As Chris had certain compositional areas of the instrument determined ahead of time, in this improvisation I decided to select a specific multiphonic sound.  To ornament this sound I limited myself to only a few possible fingering moves and within these parameters I would create indeterminate cycles to be repeated.  These cycles had a variety of independent focal points in my mind, including rhythm, harmony, melody, or just raw pockets of energy.  I would try not to consider with too much thought what my next move would be, but would instead just allow it to come out, then repeat and explore the sound until the moment felt right to move forward.

-Neil

03/16/2013 (12 Moons Solo Project Day 75)

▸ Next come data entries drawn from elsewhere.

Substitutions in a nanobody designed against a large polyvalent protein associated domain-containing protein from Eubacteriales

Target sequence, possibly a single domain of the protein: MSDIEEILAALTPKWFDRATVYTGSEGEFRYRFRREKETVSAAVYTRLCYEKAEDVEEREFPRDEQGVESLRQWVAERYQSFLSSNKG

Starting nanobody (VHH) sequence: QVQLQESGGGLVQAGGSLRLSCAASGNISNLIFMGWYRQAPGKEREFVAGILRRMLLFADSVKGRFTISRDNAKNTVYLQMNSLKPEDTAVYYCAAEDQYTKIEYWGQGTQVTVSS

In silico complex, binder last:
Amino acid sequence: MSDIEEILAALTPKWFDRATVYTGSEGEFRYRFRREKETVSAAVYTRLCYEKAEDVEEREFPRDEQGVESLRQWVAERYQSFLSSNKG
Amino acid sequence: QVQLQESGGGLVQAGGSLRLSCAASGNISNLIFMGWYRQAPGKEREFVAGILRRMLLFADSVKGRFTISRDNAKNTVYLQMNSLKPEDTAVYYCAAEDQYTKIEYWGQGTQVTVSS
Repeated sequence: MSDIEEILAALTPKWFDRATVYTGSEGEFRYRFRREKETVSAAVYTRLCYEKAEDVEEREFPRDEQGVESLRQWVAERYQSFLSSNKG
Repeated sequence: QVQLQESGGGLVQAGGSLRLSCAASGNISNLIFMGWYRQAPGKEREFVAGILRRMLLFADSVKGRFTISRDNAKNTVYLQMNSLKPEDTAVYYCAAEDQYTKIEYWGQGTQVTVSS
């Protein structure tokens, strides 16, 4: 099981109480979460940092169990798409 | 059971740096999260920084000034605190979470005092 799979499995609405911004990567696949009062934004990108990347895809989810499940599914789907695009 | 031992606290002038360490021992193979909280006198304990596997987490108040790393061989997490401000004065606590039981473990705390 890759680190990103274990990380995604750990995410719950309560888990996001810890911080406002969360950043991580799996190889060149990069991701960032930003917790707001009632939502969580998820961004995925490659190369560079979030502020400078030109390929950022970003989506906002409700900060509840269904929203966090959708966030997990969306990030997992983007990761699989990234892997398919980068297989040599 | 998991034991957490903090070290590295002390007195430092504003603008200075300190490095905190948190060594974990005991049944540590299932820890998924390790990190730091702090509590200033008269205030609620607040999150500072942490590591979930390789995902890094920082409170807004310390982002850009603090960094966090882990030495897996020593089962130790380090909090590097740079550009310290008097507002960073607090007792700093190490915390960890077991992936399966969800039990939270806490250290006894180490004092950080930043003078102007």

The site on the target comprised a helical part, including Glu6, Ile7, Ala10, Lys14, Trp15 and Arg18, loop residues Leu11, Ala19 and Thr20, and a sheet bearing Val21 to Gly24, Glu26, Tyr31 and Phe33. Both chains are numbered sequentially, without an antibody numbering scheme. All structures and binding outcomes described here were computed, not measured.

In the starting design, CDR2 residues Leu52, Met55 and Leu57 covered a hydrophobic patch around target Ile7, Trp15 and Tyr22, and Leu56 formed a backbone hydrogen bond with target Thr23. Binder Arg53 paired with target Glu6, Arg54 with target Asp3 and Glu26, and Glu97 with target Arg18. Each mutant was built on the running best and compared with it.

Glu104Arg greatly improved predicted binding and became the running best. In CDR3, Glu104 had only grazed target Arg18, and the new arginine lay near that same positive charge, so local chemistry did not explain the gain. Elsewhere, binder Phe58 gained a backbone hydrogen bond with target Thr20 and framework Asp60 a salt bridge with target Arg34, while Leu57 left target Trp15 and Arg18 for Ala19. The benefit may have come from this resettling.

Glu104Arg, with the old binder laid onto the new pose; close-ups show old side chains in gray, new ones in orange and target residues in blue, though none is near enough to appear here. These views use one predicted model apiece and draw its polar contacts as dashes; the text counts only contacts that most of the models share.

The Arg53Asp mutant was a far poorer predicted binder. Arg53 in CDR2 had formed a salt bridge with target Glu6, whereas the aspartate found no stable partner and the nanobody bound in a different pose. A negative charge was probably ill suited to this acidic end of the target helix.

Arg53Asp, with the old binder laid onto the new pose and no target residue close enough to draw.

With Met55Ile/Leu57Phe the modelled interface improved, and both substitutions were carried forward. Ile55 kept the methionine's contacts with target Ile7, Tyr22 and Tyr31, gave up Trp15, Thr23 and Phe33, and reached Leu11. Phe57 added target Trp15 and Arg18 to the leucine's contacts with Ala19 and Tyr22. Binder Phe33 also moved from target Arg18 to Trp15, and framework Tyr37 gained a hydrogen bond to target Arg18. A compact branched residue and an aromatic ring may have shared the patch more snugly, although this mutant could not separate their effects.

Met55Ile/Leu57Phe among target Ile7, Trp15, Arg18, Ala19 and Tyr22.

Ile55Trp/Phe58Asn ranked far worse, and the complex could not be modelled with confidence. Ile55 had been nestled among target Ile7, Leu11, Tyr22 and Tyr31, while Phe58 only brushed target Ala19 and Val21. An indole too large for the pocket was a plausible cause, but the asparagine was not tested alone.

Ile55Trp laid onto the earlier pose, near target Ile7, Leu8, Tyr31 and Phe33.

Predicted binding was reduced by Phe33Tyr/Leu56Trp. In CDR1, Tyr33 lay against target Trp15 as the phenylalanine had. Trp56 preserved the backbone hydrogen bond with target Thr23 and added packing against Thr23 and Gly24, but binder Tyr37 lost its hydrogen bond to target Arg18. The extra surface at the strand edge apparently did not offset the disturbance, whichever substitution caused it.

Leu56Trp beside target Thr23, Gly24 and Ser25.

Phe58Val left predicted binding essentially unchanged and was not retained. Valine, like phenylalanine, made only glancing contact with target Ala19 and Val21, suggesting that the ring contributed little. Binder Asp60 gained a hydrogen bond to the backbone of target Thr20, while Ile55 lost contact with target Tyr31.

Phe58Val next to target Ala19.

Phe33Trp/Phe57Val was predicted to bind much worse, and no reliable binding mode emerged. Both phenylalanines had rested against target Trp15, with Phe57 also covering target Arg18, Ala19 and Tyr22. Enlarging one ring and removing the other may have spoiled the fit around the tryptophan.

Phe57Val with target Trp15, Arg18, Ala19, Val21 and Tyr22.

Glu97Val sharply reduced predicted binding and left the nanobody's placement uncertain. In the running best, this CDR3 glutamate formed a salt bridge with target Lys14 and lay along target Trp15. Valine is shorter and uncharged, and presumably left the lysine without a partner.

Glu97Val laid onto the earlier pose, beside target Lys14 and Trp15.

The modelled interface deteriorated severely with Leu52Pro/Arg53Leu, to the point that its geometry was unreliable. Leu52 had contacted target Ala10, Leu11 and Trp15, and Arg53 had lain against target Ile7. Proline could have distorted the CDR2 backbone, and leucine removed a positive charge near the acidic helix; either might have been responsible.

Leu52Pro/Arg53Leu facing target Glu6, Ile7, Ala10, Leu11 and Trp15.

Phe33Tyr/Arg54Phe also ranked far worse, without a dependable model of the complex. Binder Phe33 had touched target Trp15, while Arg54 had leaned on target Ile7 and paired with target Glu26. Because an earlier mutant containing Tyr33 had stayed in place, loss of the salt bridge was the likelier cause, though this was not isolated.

12 Moons Solo Saxophone Project Day 75

Date: 03/16/2013

Instrument: Tenor saxophone

Location: Home studio in Clinton, WA (Whidbey Island)

Notes:

The blues is on my mind tonight, and for this improvisation I decided to work with a patient, calm spirit I explored in my first month on this project.  

I chose a slow pulse in a four beat cycle, with two pitches as the foundation.  The pitches are a concert E and a concert G.  I depressed the Low C key for both notes, and when playing the concert G I would also leave the F# depressed as well.  In specific repetitions of the melody I began to quickly open and close the low D keys as well, opening the sound field to include clicks, clacks and overtones to accompany the melody.  

When the improvisation began I used little or no tongue at all, but as the volume begins to climb the tongue becomes more essential in escalating the energy of the piece.  About two thirds the way into the improvisation I began articulating harder and blowing more air while opening and closing the low D key.  This began to pull out the gritty overtones and wails that become introduced with the melody.

-Neil

03/15/2013 (12 Moons Solo Project Day 74)

12 Moons Solo Saxophone Project Day 74

Date: 03/15/2013

Instrument: Tenor saxophone

Location: Home studio in Clinton, WA (Whidbey Island)

Notes:

I felt an immediate impulse to conjure gritty, gravely clusters out of my horn this morning.  Like most young students, when I started playing the saxophone I would explore this sound by doing bluesy growls in my horn.  More often than not I would end up hollering or humming into the horn before I could control more of the wheezing sound necessary to growl.  It was years later that I backtracked to start gaining control over the other colors possible by throat manipulation of different sorts.

This improvisation uses a single, common mulitphonic fingering that I’ve used in a prior day on this project.  (Left Hand) B-A-G keys, Octave, Palm Eb // (Right Hand) F-E keys, Low C.  This multiphonic creates a wide range of tones all its own, and in this improvisation I hummed either directly within or slightly against specific pitches within the chord.  Humming in tandem with pitches tends to create more low difference tones that broaden the chord, while humming slightly above or below pitches tends to create more grittiness in the chord.  It’s also the case that humming into the horn in the middle to upper register weeds out many of the lower tones and begins creating more high pitched buzzing tones.  The mid section of this improvisation focuses in this mid to upper range.